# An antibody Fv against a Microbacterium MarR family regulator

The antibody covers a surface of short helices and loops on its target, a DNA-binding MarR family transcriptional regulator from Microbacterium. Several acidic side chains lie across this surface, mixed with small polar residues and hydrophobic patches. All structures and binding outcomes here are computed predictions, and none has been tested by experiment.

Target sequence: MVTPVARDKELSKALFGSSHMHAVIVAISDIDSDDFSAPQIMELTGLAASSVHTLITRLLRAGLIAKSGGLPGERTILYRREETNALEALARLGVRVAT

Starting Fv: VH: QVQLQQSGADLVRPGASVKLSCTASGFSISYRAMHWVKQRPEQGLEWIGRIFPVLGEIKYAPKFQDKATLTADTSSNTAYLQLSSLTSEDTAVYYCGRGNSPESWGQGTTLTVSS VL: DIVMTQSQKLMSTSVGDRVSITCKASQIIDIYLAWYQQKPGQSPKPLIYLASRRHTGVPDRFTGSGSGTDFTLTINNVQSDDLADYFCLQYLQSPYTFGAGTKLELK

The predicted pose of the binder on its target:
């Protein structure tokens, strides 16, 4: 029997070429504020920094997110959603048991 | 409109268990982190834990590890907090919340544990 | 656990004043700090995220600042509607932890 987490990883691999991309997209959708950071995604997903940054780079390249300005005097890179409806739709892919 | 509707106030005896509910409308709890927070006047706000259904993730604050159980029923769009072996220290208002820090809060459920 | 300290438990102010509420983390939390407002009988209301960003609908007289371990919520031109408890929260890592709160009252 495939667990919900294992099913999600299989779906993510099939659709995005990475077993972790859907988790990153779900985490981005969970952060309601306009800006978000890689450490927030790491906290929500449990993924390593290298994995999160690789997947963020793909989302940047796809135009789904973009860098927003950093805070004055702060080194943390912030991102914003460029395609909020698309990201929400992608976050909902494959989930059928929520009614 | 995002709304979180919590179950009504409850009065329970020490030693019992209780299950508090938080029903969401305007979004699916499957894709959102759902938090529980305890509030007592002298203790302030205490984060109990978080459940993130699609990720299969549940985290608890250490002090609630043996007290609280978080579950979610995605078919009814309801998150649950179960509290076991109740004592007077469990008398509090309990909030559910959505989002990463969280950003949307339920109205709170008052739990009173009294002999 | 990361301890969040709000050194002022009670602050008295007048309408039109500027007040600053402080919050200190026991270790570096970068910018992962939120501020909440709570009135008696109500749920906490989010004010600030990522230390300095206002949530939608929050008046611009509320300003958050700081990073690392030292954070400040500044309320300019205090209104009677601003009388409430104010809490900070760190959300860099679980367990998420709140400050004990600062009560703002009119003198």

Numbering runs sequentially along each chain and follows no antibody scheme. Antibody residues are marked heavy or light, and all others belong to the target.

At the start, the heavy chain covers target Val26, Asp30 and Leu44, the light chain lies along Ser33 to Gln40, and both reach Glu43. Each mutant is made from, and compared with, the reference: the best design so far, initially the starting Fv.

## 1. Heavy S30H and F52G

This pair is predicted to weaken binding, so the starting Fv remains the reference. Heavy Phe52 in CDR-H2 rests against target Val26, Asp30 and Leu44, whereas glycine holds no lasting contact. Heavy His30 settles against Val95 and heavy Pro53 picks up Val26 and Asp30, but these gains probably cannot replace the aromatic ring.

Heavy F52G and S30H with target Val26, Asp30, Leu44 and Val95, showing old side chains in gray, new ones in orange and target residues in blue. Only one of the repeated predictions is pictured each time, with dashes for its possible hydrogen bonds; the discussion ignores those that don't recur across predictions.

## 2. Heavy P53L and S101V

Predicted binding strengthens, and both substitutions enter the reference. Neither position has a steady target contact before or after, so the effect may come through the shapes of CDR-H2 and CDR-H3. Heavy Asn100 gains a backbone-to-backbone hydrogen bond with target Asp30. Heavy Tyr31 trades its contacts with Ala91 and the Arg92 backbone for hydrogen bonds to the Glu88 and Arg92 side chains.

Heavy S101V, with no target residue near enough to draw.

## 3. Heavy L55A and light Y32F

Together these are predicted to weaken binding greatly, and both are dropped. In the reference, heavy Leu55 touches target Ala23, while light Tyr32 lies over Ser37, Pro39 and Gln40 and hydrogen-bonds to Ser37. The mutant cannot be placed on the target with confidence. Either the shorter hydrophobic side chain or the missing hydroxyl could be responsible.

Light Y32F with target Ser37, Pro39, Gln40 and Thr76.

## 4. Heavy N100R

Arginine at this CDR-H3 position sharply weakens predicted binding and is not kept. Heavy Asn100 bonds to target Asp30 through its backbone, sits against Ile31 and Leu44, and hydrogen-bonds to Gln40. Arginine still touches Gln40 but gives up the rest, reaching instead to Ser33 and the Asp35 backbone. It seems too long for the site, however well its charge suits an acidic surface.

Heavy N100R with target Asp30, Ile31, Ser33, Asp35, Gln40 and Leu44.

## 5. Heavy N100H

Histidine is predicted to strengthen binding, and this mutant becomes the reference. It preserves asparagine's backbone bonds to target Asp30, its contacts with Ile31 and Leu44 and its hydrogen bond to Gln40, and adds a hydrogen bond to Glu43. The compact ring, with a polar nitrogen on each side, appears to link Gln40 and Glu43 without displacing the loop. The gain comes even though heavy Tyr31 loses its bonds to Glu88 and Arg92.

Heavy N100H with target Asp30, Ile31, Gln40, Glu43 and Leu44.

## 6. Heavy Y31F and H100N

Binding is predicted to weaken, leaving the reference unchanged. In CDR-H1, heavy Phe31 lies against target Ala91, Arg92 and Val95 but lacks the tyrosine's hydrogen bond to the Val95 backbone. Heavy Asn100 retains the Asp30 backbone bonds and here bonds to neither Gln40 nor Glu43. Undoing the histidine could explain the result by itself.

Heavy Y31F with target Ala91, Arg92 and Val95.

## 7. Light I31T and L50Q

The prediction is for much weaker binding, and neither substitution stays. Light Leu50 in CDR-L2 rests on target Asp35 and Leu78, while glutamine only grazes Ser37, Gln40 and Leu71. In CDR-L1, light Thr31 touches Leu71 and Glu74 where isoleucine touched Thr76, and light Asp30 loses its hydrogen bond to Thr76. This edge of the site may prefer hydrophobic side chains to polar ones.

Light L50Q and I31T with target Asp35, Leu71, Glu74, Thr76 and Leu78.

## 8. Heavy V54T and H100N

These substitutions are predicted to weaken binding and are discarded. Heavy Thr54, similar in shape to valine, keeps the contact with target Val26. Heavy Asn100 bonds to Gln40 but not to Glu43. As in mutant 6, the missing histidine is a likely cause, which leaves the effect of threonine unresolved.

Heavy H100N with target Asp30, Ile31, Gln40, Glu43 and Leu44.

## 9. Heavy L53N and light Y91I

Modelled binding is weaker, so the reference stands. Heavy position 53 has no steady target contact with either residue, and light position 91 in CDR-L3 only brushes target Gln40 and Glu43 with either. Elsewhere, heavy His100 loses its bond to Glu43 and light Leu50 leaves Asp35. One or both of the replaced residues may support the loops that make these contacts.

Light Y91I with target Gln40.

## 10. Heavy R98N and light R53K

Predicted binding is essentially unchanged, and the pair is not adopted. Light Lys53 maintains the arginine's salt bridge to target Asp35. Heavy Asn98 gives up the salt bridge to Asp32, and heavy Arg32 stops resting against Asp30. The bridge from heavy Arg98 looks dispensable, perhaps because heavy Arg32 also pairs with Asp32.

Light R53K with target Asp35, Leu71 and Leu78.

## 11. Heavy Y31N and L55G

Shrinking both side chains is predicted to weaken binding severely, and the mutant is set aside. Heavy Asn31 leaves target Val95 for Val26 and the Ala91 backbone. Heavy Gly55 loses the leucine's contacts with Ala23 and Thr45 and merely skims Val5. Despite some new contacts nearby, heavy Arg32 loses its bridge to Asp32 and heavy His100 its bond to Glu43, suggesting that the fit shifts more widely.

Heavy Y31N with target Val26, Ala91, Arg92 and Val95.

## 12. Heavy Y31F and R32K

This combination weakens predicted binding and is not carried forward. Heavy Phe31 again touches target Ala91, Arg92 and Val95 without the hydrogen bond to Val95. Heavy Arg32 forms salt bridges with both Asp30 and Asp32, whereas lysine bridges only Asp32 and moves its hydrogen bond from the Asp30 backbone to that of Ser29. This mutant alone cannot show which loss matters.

▶ **What to work on**:
Beginning with the line that contains "Light R53K with", return every line through the end of the data above, exactly as written.

▶ **Result below**:
Light R53K with target Asp35, Leu71 and Leu78.

## 11. Heavy Y31N and L55G

Shrinking both side chains is predicted to weaken binding severely, and the mutant is set aside. Heavy Asn31 leaves target Val95 for Val26 and the Ala91 backbone. Heavy Gly55 loses the leucine's contacts with Ala23 and Thr45 and merely skims Val5. Despite some new contacts nearby, heavy Arg32 loses its bridge to Asp32 and heavy His100 its bond to Glu43, suggesting that the fit shifts more widely.

Heavy Y31N with target Val26, Ala91, Arg92 and Val95.

## 12. Heavy Y31F and R32K

This combination weakens predicted binding and is not carried forward. Heavy Phe31 again touches target Ala91, Arg92 and Val95 without the hydrogen bond to Val95. Heavy Arg32 forms salt bridges with both Asp30 and Asp32, whereas lysine bridges only Asp32 and moves its hydrogen bond from the Asp30 backbone to that of Ser29. This mutant alone cannot show which loss matters.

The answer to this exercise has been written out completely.